The term “relic” has double meaning with respect to the collaboration. On the one hand, there’s the relic as a leftover from the past; the refuse of the Motor City’s erstwhile modern culture certainly is that. On the other hand, there’s the relic as an object of religious devotion, and indeed there’s an aura of the talismanic in the transfiguration of debris by Hocking and Snider into things of artistic veneration.

The epitome of the show is two bricks set in an unfinished box, located in the upper right corner of the wall installation, which was left that way so as not to disturb the gallery’s wall-mounted motion detector. One brick was picked up more than a decade ago, unearthed during roadwork in the Cass Corridor. In the center is the name of its manufacturer, “Hocking Block.” The other brick, freshly retrieved from the smoking ruins of the Studebaker plant, was found on a return trip after the fire. As if in fulfillment of a vision quest, the companion is embossed with the name of the brickmaker, “Snider.”

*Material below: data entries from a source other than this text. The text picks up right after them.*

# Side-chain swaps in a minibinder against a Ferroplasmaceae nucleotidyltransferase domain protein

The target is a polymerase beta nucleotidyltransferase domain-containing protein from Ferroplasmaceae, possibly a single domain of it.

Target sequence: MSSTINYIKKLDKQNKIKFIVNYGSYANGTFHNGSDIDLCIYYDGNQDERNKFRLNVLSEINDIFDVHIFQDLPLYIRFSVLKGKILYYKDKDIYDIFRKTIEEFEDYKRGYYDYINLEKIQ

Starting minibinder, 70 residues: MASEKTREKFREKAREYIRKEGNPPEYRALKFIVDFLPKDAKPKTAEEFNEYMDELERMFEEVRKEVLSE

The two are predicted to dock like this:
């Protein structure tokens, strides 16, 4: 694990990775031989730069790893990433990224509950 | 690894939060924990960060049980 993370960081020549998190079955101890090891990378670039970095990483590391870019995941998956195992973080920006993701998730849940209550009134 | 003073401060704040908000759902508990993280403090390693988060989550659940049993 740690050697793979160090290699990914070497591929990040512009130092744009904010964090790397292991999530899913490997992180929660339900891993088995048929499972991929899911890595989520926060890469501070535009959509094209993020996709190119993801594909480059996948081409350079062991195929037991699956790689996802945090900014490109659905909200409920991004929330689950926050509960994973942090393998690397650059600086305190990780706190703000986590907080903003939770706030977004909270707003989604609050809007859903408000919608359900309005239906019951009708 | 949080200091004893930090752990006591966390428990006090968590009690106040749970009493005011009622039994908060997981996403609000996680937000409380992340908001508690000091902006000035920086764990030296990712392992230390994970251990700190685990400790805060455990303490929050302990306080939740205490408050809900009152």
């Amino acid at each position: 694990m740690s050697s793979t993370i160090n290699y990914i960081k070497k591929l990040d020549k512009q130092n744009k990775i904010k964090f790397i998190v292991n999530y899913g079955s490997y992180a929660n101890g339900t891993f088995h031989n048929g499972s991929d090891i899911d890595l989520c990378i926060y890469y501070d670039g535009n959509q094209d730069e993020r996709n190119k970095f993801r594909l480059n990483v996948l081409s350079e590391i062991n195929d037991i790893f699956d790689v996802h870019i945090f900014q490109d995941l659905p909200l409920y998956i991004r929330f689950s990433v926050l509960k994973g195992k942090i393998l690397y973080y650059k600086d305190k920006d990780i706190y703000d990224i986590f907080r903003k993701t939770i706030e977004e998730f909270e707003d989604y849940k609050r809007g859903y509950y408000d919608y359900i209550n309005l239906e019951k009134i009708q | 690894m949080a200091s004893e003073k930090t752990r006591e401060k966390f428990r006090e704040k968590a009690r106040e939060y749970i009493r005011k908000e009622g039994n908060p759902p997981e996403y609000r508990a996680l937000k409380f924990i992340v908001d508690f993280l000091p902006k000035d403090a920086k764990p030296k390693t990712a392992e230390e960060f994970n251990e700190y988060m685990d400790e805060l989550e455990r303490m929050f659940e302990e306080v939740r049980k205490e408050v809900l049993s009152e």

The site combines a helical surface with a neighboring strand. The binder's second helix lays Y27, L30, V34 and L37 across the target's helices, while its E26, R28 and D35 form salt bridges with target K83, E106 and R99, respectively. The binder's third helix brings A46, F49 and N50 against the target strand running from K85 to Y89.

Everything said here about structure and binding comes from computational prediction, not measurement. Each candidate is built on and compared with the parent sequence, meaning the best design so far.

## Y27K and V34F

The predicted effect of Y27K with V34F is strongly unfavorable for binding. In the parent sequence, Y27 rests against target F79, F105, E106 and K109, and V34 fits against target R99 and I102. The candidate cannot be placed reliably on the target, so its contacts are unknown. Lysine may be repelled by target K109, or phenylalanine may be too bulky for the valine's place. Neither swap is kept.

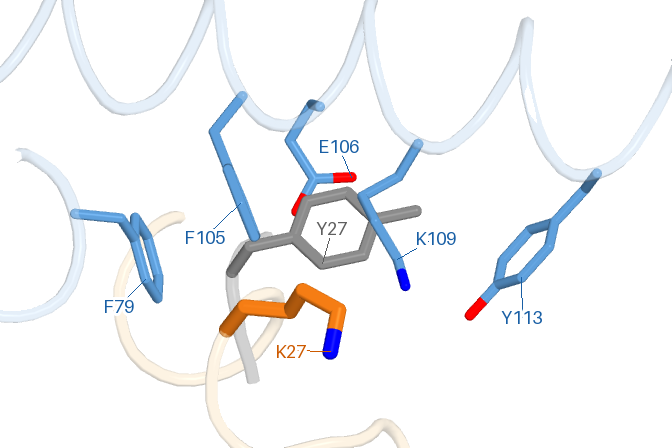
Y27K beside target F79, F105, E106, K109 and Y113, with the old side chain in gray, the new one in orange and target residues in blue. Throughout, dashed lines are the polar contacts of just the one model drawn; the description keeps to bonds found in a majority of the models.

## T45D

The mash-up of modern and romantic in “Relics” links Hocking and Snider to ’60s artists like the late Robert Smithson, currently featured at the Whitney Museum in New York City. Besides pioneering earthworks and other avant-garde art practices, Smithson, a Catholic, also painted spiritual subjects and sometimes conflated both tendencies.

Not wanting to merely rehash where they’ve already been, Hocking and Snider augment “Relics” with newer pieces each of the artists has been doing on his own. Installed in the other half of the gallery, the two bodies of work reveal the artists’ different sensibilities.

Hocking has a more formalistic bent. He presents a series of digital photographs enlarged from color slides found in an abandoned building on Canfield that was once probably a processing lab. Severely damaged by exposure to the elements, the images of bland office scenes, church interiors and nature are barely discernible through the deterioration that has taken place over the years. Hocking meticulously adjusted the images in Photoshop to render them as accurately as possible in keeping with the adage “what you see is what you see,” even if in this case you really don’t.

Snider is more the expressionist. He has dipped household discards in pastel green, blue, rose and beige paints reminiscent of the Martha Stewart Living collection, though the paint actually came from a trash pile. Whereas Hocking focuses on surface effects, Snider seems to want to unlock the meaning of the things embedded deep inside layers of latex pigment. A lone roller skate, a broken rake and a weather-beaten fence post are props in who knows what domestic drama.

Relics and Other Works is especially noteworthy because most galleries fill their summer schedules with odds and ends. This show is major league.

 

Scott Hocking and Clinton Snider: Relics & Other Works runs through Aug. 13 at Artcite, 109 University Ave. W., Windsor; 519-977-6564.